## Instructions for the task
Scan the entries below and say how many lines contain "affinity". Write only the number.

*** Data listing ***

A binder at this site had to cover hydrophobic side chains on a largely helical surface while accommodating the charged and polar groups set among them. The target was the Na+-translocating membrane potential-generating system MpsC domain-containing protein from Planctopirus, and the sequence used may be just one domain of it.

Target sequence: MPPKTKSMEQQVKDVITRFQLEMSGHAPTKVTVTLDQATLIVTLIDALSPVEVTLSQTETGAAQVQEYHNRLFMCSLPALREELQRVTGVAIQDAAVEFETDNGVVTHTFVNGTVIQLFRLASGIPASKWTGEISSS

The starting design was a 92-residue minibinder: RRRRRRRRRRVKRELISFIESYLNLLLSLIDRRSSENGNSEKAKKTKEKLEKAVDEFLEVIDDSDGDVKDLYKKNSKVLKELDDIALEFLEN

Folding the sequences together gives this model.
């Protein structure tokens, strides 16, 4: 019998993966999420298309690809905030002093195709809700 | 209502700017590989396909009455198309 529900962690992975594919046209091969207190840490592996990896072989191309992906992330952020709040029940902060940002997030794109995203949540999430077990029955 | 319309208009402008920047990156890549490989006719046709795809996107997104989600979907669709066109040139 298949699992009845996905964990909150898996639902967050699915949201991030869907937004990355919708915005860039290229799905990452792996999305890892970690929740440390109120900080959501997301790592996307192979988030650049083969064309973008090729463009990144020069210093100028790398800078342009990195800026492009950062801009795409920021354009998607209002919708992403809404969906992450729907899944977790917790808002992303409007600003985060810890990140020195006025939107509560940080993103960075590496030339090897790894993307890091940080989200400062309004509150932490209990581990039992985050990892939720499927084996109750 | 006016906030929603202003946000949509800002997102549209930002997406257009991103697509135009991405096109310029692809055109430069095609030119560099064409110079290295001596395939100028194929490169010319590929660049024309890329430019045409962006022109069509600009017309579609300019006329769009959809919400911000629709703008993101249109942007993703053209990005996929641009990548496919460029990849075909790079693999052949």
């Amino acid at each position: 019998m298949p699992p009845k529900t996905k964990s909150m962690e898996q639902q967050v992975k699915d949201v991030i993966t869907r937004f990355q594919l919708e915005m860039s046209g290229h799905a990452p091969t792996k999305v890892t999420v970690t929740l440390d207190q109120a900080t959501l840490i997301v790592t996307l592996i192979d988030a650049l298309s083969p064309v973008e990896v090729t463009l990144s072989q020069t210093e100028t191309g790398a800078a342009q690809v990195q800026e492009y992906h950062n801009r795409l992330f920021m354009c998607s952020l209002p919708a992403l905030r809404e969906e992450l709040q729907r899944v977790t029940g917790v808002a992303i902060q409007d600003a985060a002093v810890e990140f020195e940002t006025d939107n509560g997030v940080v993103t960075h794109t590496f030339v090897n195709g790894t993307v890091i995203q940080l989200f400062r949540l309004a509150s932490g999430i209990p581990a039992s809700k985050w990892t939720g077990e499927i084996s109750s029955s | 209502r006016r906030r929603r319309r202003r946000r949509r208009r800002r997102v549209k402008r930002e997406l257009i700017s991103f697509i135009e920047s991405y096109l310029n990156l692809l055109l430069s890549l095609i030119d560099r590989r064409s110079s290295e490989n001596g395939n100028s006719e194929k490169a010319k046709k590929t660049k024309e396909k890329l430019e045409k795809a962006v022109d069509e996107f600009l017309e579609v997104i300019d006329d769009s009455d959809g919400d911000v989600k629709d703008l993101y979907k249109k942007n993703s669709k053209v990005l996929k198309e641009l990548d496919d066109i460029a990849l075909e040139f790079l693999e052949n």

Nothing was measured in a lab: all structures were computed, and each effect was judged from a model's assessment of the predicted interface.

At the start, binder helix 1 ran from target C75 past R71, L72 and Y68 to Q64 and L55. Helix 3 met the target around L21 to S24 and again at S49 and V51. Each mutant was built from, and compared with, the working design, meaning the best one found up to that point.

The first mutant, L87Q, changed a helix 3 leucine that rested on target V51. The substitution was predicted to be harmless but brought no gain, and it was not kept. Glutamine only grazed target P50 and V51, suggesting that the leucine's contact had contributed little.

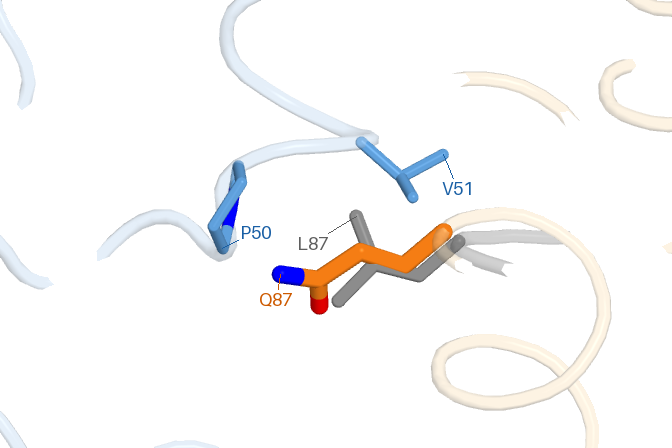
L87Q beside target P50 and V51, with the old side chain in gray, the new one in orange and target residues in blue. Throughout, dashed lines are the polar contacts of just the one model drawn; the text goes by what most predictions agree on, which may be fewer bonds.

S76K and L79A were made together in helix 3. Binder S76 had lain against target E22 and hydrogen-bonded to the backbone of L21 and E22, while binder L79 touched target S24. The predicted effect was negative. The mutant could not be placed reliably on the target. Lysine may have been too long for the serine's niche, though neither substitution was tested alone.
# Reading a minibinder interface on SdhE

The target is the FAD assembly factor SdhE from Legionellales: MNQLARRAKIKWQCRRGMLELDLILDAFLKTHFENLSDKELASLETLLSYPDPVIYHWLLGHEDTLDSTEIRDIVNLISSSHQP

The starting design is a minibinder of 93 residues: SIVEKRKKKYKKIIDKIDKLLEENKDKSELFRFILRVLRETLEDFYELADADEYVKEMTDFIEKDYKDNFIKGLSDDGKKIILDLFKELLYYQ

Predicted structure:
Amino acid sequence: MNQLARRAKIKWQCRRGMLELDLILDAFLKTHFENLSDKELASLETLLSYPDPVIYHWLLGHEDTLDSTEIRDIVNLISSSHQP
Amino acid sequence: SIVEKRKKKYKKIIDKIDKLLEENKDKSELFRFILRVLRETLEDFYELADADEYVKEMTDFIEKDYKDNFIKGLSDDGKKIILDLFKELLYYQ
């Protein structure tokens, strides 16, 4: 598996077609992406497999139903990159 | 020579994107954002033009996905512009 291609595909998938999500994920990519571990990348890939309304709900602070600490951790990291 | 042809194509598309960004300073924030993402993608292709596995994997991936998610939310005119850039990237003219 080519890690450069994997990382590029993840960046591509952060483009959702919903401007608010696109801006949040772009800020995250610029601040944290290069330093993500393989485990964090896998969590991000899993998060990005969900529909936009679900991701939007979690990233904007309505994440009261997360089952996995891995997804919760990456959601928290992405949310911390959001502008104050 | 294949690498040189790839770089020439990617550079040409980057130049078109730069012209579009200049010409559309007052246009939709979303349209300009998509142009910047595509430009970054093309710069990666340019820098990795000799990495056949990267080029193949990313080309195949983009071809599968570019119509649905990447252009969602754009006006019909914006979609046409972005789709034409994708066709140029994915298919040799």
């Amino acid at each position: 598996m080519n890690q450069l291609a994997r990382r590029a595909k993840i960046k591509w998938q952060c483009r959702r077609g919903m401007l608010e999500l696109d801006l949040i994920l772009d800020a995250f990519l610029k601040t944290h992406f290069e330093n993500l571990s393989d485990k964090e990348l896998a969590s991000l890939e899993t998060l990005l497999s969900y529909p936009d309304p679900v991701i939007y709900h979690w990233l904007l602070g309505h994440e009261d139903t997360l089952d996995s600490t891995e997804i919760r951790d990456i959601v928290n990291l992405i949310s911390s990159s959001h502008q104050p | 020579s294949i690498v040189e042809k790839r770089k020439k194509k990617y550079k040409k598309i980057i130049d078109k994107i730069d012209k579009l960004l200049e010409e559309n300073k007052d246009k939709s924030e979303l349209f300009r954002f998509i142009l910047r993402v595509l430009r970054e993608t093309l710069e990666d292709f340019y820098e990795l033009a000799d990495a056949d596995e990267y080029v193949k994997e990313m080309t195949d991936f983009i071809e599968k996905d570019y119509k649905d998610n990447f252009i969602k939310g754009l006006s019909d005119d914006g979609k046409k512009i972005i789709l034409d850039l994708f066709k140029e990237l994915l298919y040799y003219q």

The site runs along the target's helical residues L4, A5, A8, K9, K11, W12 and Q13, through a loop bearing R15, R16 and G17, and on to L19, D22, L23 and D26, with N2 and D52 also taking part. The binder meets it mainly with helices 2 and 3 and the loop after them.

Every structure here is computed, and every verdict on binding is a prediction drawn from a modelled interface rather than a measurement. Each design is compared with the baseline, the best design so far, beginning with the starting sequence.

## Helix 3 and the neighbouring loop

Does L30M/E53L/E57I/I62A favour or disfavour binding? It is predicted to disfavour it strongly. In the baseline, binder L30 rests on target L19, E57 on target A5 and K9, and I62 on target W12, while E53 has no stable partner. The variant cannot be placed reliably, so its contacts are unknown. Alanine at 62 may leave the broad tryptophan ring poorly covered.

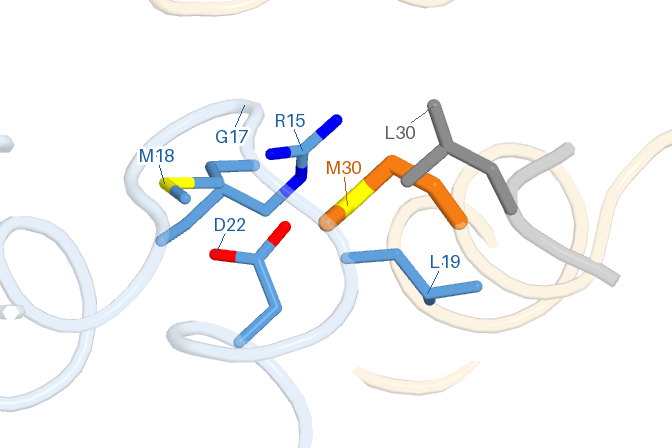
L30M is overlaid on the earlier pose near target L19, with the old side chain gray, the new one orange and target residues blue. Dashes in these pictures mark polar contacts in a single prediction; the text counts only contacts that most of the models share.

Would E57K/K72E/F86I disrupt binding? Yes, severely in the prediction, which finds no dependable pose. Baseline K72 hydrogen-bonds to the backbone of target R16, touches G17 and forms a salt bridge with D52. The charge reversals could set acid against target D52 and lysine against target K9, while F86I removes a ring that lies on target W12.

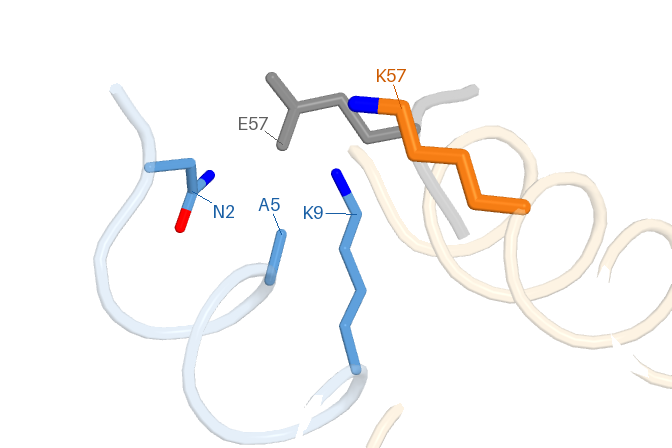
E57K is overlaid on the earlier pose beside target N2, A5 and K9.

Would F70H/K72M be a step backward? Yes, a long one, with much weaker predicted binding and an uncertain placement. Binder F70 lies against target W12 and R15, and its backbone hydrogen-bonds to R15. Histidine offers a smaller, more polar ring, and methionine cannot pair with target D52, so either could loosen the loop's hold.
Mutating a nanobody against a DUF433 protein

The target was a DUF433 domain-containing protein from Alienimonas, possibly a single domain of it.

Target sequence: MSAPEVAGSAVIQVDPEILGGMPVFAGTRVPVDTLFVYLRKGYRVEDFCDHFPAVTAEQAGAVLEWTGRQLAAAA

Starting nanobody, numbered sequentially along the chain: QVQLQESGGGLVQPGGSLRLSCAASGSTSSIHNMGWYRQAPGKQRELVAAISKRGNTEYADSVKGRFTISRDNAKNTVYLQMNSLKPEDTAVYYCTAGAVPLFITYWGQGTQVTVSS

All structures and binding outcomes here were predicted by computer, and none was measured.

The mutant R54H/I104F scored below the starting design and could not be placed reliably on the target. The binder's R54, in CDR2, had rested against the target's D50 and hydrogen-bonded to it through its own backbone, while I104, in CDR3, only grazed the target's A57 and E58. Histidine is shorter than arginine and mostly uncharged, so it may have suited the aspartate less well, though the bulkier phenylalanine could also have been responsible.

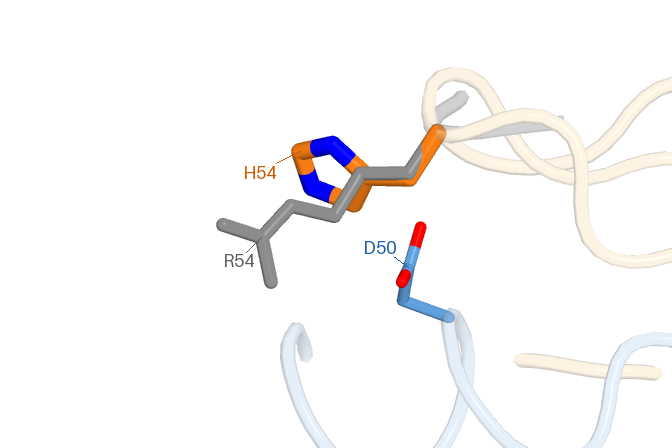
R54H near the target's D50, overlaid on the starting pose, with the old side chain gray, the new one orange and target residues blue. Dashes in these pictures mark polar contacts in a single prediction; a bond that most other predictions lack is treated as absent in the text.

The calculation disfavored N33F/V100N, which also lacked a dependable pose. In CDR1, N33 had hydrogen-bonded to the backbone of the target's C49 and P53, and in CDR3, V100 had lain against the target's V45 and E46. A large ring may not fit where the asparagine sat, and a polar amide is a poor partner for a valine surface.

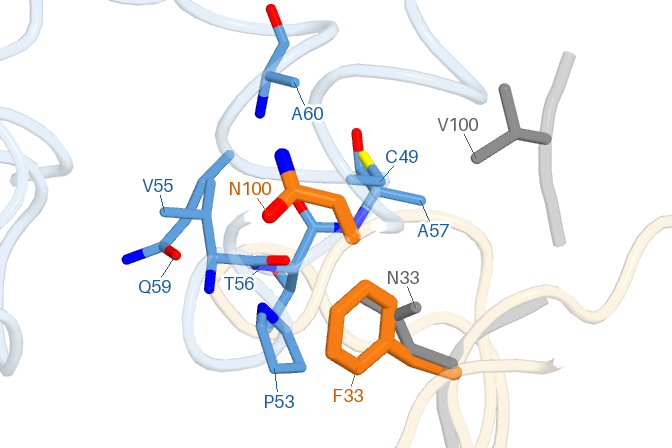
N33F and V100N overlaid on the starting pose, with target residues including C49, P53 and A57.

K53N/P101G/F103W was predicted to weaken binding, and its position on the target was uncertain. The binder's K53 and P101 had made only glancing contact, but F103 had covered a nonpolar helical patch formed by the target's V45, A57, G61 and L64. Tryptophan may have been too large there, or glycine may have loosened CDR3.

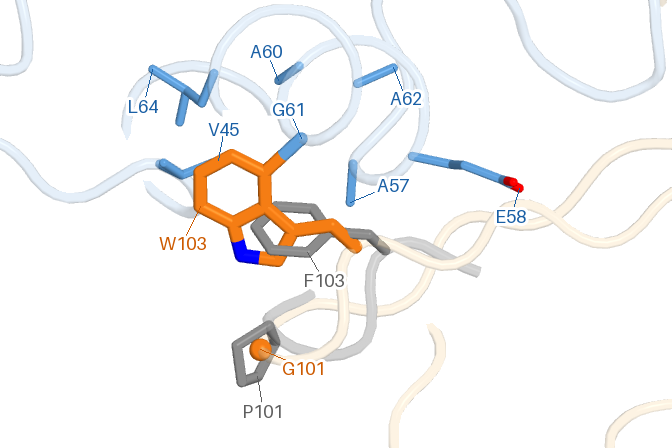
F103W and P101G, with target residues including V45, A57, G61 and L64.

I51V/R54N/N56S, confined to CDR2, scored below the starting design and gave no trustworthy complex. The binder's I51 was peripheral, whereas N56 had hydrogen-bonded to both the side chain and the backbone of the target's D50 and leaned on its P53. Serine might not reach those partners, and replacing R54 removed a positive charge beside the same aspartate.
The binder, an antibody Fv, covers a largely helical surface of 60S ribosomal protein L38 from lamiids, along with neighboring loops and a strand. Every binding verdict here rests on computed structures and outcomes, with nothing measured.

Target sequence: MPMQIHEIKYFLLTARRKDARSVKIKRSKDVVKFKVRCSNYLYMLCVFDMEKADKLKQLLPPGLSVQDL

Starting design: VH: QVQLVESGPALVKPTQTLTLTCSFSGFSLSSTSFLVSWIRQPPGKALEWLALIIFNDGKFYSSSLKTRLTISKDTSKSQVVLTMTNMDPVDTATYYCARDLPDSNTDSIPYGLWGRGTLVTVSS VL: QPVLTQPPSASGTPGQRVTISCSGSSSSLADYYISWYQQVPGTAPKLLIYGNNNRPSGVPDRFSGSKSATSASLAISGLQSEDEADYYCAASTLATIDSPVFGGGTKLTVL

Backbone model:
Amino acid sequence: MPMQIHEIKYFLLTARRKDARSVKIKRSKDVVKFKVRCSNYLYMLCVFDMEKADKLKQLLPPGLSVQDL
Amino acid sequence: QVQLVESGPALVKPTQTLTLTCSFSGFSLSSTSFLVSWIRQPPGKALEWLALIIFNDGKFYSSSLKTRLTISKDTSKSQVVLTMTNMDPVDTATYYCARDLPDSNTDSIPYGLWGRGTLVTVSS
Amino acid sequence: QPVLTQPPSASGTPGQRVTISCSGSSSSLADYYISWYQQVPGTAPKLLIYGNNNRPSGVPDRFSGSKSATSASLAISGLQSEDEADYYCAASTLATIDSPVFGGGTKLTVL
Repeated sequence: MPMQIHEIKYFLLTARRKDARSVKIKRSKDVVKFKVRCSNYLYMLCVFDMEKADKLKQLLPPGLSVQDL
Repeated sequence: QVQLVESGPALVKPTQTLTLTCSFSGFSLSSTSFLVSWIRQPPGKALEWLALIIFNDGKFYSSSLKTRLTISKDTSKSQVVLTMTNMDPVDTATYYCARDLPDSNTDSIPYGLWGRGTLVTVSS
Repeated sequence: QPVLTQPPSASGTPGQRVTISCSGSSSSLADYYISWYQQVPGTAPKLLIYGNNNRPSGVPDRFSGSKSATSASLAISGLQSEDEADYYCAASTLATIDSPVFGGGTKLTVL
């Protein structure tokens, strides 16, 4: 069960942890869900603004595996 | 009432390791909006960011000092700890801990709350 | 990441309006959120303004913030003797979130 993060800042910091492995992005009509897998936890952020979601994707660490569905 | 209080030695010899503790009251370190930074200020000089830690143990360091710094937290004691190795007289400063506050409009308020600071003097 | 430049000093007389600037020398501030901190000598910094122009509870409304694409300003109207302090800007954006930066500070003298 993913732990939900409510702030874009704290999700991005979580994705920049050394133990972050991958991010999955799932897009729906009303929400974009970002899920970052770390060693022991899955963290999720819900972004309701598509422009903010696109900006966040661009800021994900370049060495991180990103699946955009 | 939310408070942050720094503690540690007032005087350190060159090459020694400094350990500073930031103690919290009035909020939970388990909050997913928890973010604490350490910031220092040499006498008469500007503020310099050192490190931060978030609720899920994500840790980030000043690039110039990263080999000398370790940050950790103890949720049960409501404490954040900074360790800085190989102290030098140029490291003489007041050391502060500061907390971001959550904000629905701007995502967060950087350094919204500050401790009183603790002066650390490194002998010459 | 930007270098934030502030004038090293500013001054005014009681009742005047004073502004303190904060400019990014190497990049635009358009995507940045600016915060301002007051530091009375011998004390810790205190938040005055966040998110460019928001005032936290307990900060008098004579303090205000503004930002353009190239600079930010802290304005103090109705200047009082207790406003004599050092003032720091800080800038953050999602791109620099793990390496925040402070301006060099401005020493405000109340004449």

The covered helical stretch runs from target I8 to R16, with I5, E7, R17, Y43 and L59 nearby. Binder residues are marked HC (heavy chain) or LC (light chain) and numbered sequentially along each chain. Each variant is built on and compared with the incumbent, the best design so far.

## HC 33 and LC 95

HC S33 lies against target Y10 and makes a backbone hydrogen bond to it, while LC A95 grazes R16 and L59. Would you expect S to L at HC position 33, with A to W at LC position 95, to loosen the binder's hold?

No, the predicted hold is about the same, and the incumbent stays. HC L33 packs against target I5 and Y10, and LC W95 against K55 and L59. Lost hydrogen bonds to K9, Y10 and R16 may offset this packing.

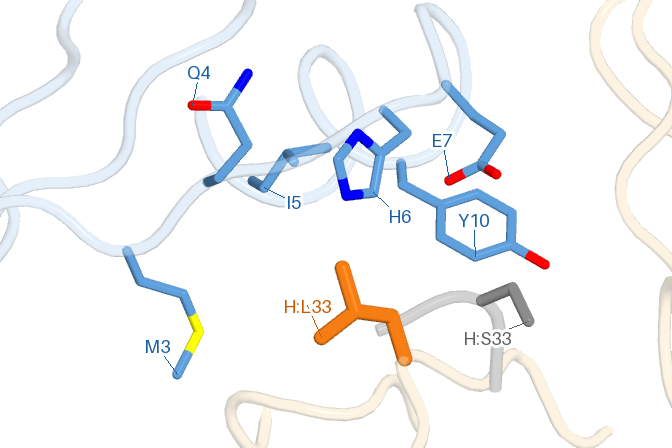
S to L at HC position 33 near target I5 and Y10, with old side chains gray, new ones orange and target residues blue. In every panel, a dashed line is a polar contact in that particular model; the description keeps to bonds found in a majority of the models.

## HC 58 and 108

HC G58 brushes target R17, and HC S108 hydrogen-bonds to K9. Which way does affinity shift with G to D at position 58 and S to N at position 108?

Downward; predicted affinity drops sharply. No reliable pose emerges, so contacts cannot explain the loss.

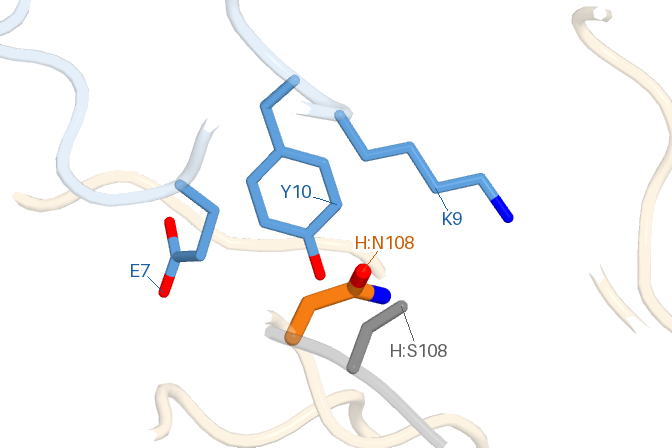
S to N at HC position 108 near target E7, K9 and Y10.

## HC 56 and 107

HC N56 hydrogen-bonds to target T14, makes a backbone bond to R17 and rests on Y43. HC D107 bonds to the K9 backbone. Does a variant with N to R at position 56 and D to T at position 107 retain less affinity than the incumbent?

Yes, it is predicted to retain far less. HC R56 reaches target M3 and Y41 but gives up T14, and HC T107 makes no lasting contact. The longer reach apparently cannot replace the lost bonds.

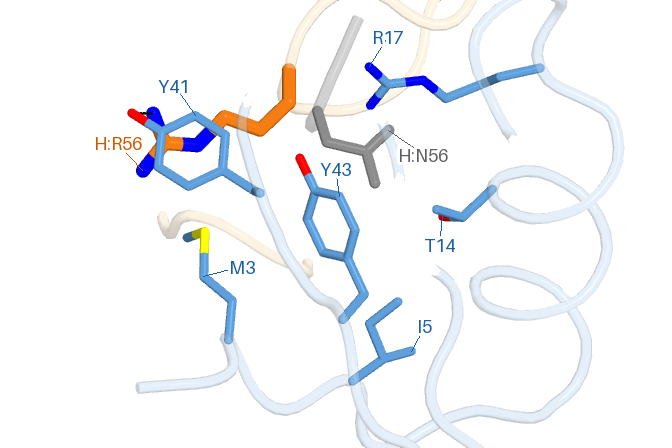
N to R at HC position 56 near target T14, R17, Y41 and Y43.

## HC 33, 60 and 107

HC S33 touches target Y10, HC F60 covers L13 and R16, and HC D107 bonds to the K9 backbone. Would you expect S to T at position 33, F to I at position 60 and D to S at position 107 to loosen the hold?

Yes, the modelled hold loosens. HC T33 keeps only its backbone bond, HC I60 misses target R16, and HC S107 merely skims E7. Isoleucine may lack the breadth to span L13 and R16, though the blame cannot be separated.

*** End of Data listing ***

## Answer for this exercise
3